Aliko Dangote, President of the Dangote Group, has attributed the skyrocketing cost of locally produced cement to the overwhelming burden of taxes and regulatory hurdles in Nigeria.
Fiscal Policies Inflate Local Prices
In a report by Business Insider Africa, the business mogul pointed out a stark irony: cement exported from Nigeria is sold at a lower price than what Nigerian citizens pay at home. He explained that fiscal policies are responsible for inflating domestic costs, whereas exports benefit from waivers that lower the final price.
Why Exports Are Cheaper
Dangote detailed that the price gap is driven by tax exemptions. Unlike products sold locally, exported cement is free from a litany of levies, including income tax, VAT, and education levies. These savings allow Nigerian cement to remain competitive against international producers from nations like China, Russia, and Turkey.
He stated:
“These exemptions allow Nigerian cement to compete effectively with international producers from countries such as Turkey, Russia, and China,”
He added:
“When you look at my invoice, the cement I export is cheaper than the one I’m selling domestically, because that’s how exports work.
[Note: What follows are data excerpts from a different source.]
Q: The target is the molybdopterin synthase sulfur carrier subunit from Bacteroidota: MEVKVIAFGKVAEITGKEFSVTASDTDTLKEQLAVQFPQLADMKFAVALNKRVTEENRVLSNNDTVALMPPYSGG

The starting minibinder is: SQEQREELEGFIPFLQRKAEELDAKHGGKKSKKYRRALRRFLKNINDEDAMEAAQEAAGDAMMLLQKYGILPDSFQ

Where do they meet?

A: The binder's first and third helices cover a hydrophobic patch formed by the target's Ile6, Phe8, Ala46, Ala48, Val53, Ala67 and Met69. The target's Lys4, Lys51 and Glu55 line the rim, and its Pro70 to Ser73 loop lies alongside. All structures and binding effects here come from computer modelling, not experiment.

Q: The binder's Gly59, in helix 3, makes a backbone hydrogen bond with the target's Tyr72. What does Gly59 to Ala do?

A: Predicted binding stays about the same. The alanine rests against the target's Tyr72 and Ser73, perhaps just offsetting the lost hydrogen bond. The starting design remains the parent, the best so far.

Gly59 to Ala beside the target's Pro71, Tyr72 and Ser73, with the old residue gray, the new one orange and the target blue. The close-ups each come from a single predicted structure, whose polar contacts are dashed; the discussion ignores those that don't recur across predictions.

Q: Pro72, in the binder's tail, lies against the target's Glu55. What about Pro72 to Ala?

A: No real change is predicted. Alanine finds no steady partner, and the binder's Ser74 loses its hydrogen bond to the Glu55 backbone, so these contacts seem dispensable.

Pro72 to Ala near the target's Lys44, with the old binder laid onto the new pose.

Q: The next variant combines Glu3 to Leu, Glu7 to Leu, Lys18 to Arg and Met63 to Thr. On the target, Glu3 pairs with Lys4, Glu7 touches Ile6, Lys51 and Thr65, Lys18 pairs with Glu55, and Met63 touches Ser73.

“In export, I’m saving a lot of money, I’m not paying 30% income tax, I’m not paying 2% education, I’m not paying 1% health, I’m not paying 7.5% VAT, and I’m not paying 10% withholding tax,”
Consumers Bear the Brunt
The industrialist emphasized that under the current system, domestic consumers are left to shoulder the cost of these structural inefficiencies. Consequently, the price of cement in Nigeria currently ranges between ₦10,200 and ₦10,500, depending on the location.